Strona 1 z 1

1.8 FP 1997r. nie chce zapalić – powód stare świece

PostNapisane: 14 gru 2011, 10:55
przez Kwiecien
Witam wszystkich użytkowników tego forum. Wczoraj zakupiłem za śmieszne pieniądze całkiem ładną Mazdę 626 GE 1.8 FP liftback z usterką. Mianowicie auto nie chce zapalić. Rozrusznik pięknie kręci, cała elektryka wewnątrz samochodu działa ale za żadne skarby nie chce zapalić. Czasami zdarzy mu się że załapie na chwilkę ale momentalnie gaśnie. Iskra prawdopodobnie jest (tak twierdzi poprzedni użytkownik, ja sprawdzę to dokładnie dzisiaj) ale robi się czarna (problem z zapłonem ?).

Re: 1.8 FP 1997r. nie chce zapalić

PostNapisane: 14 gru 2011, 11:52
przez noxes
sprawdź czy jest iskra, czy jest dobrze zasłon ustawiony, czy masz paliwo, czy zalewa świece no i czy kompresja jest. Na razie to tyle, jak to sprawdzisz to się odezwij:–)

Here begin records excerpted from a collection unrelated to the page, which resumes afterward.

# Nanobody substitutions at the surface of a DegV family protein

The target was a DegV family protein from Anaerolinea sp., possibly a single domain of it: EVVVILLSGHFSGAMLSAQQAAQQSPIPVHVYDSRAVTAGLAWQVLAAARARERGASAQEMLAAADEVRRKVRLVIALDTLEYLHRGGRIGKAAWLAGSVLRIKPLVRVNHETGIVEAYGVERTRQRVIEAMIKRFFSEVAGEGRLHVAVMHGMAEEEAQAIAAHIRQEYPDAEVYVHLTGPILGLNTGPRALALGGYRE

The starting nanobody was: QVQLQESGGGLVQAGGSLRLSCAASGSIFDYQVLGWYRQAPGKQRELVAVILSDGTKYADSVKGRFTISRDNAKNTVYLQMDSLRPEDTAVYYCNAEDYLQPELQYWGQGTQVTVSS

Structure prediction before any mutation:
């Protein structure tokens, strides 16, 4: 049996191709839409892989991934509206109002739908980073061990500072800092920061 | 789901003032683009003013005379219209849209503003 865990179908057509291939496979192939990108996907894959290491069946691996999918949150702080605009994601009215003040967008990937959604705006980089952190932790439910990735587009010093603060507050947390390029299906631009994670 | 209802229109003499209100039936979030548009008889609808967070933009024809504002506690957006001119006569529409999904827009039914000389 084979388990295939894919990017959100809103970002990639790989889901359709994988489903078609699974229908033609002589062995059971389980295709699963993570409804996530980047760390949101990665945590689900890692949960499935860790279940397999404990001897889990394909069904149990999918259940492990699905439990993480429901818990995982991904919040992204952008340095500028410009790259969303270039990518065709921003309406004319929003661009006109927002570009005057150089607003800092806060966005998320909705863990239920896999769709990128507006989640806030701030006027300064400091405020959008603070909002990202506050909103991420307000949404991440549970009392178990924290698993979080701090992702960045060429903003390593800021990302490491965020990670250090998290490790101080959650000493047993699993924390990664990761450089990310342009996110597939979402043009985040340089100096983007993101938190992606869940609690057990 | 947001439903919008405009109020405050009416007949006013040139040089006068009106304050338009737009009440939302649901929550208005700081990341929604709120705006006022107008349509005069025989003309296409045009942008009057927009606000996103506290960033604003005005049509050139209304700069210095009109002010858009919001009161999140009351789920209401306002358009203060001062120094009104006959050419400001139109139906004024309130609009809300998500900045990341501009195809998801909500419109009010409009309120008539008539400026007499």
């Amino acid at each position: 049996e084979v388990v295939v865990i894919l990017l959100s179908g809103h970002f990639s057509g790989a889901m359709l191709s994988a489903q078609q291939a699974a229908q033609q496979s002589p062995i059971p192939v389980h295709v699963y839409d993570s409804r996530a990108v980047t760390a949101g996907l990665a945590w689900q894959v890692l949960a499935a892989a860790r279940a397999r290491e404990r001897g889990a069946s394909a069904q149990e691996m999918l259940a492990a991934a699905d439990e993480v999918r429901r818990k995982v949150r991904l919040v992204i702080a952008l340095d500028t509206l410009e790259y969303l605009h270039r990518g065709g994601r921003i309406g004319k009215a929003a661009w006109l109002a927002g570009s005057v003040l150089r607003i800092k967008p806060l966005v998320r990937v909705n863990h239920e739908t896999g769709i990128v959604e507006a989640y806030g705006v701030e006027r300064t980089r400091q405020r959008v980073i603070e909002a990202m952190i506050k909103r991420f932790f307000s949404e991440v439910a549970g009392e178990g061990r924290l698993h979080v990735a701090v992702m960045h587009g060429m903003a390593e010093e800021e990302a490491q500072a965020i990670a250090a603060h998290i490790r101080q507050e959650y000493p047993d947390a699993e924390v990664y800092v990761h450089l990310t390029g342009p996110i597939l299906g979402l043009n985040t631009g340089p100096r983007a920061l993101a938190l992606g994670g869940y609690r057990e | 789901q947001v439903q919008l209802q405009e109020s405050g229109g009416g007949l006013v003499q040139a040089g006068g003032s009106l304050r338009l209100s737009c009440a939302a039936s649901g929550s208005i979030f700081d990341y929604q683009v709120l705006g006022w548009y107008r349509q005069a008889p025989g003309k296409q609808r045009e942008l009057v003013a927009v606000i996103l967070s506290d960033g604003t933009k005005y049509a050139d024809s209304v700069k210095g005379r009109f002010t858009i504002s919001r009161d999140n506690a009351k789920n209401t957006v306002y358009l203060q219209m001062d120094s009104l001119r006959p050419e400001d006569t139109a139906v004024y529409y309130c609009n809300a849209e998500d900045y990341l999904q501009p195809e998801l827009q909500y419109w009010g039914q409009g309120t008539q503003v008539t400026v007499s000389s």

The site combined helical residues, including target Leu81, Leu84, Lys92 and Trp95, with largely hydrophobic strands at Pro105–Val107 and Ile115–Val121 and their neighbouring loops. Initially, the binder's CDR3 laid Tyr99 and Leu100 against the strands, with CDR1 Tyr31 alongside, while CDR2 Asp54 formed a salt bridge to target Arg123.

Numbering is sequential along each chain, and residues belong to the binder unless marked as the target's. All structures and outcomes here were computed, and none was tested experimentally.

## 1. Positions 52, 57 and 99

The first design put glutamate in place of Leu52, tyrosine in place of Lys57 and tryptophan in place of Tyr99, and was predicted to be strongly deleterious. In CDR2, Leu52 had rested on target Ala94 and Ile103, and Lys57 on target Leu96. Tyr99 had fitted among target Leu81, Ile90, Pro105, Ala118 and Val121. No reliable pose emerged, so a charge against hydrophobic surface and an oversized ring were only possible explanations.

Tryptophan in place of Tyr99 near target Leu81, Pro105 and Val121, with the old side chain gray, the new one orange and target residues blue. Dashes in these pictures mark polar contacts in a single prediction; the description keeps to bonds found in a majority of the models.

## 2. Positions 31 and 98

Re: 1.8 FP 1997r. nie chce zapalić

PostNapisane: 14 gru 2011, 13:48
przez Kwiecien
Wykręciłem właśnie 3 na 4 świece (na 4 poddał mi się klucz hehe), w cylindrach jest dużo paliwa, sprawdziłem olej i jest wodnisty i śmierdzi benzyną, na dodatek jest go sporo ponad stan. Iskry jeszcze nie sprawdzę bo muszę poczekać aż paliwo wyparuje z cylindrów. Brak oleju w płynie chłodniczym, pod korkiem nie ma majonezu.

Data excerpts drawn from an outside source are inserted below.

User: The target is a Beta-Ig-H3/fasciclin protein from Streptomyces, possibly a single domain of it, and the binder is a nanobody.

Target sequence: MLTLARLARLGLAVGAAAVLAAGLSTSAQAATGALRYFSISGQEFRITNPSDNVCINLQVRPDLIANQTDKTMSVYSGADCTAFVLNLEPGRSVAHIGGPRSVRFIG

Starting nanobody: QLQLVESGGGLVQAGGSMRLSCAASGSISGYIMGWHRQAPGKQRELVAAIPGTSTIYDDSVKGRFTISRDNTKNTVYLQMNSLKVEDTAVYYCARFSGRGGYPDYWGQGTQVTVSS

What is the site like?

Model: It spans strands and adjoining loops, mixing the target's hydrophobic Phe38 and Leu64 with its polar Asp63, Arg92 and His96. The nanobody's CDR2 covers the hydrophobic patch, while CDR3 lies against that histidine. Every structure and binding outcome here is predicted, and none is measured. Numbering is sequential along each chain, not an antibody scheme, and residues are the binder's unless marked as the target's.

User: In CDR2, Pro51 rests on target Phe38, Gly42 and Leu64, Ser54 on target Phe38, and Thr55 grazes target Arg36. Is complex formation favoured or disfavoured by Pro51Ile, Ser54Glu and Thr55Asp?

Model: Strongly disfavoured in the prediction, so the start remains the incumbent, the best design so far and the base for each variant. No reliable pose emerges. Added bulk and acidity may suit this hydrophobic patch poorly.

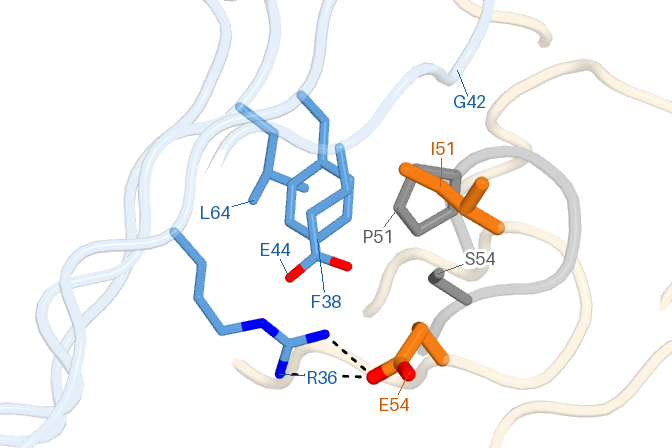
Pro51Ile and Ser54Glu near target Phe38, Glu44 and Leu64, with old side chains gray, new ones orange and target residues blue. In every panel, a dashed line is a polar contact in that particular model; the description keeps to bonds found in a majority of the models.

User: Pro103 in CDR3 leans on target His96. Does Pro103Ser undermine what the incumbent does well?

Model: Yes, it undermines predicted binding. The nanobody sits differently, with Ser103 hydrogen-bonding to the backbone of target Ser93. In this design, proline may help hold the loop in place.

Re: 1.8 FP 1997r. nie chce zapalić

PostNapisane: 14 gru 2011, 15:12
przez noxes
sprawdź iskrę i kompresję.

Re: 1.8 FP 1997r. nie chce zapalić

PostNapisane: 14 gru 2011, 16:17
przez Kwiecien
Iskra jest, kompresja raczej też bo paliwo stoi w cylindrach. Uszkodzony regulator ciśnienia paliwa ??

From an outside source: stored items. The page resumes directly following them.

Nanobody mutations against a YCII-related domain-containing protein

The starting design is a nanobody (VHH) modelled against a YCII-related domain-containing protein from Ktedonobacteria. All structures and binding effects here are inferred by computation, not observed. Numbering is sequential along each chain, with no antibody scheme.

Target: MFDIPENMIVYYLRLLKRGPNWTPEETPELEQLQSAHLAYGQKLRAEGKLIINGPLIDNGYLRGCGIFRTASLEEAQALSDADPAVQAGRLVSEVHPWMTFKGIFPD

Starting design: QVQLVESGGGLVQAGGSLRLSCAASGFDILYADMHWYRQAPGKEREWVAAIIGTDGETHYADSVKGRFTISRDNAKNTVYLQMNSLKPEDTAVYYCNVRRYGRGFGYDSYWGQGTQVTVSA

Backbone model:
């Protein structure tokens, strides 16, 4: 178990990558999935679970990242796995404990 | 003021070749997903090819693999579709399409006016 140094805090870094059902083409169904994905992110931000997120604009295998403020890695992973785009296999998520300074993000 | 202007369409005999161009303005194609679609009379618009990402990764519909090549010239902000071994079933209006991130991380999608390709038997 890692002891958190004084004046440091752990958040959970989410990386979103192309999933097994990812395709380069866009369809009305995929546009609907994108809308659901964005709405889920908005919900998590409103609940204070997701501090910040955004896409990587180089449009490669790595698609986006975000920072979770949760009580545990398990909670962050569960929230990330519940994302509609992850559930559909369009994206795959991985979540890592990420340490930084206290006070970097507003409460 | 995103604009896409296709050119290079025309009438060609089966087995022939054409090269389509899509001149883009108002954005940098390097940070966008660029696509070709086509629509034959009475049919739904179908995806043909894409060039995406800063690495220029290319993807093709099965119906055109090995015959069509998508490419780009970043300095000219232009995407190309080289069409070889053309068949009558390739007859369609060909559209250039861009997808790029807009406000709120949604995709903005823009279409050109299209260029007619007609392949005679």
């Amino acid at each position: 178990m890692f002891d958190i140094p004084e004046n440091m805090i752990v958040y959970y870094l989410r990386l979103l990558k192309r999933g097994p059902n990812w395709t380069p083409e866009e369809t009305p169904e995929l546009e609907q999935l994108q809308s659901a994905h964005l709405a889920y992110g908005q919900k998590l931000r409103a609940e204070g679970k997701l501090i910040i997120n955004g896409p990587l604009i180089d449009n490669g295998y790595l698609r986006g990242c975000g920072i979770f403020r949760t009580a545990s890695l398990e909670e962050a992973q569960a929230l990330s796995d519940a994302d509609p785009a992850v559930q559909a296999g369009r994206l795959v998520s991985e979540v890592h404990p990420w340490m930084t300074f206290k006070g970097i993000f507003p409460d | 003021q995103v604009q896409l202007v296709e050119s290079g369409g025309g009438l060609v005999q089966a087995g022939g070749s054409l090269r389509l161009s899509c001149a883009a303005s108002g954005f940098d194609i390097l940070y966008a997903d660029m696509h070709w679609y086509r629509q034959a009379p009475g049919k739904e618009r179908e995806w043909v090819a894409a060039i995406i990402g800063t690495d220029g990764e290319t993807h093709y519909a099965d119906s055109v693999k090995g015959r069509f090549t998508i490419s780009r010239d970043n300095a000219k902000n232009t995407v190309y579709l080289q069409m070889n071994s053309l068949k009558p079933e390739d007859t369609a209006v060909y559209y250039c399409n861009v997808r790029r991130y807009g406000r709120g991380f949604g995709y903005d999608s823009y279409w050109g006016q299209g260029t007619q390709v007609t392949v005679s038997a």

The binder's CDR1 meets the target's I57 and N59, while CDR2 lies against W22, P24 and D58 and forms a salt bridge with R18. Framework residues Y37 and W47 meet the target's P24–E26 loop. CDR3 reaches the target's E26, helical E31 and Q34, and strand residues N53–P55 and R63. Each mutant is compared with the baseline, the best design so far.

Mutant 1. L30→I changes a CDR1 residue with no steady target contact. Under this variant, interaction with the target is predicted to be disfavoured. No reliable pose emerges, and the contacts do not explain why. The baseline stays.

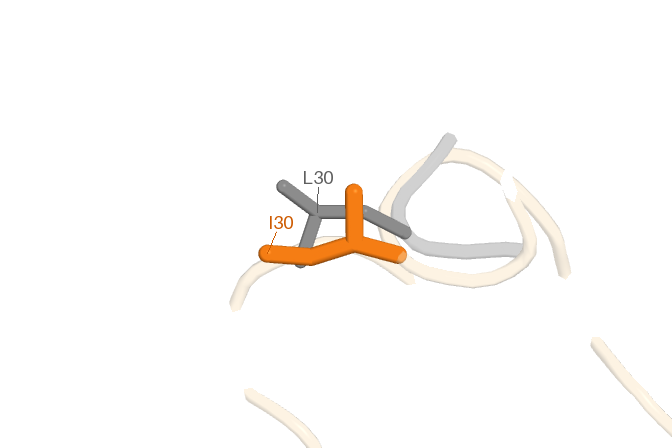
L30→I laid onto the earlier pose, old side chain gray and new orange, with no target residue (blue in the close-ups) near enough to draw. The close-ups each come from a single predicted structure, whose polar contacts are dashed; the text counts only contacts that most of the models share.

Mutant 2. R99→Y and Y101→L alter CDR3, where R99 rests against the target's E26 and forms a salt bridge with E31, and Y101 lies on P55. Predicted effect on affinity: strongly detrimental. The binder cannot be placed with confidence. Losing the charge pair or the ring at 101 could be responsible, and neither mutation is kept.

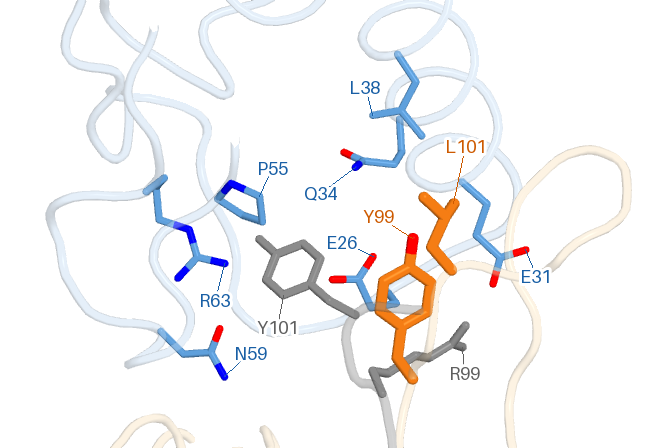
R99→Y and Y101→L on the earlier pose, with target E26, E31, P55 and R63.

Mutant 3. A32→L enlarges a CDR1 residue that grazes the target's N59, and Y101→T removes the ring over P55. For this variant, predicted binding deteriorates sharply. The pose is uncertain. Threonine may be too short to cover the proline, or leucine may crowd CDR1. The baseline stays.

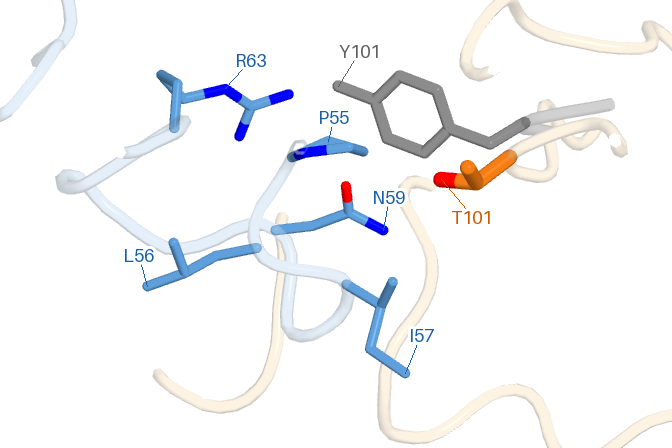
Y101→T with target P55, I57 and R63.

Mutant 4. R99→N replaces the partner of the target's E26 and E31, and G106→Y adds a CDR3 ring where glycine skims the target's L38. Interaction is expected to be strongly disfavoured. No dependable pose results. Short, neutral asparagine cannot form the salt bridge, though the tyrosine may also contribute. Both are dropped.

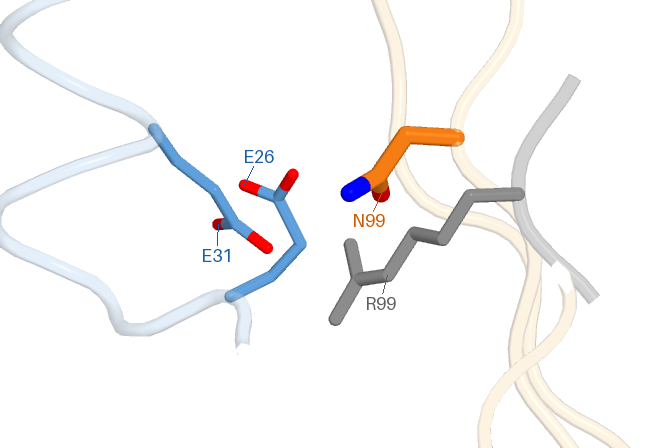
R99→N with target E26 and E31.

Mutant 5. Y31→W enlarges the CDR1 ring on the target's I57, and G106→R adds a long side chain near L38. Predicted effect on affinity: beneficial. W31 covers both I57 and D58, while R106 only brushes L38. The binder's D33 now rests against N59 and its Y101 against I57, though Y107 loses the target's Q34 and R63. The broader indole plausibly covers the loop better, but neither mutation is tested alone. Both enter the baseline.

Re: 1.8 FP 1997r. nie chce zapalić

PostNapisane: 14 gru 2011, 16:25
przez noxes
raczej czy na pewno? Jak nie zaczniesz sprawdzać po kolei to nic z tego nie będzie. W tej chwili nie wiadomo nawet czy masz zapłon dobrze ustawiony i czy kompresja jest.. Bez tego nie jestem w stanie pomoc.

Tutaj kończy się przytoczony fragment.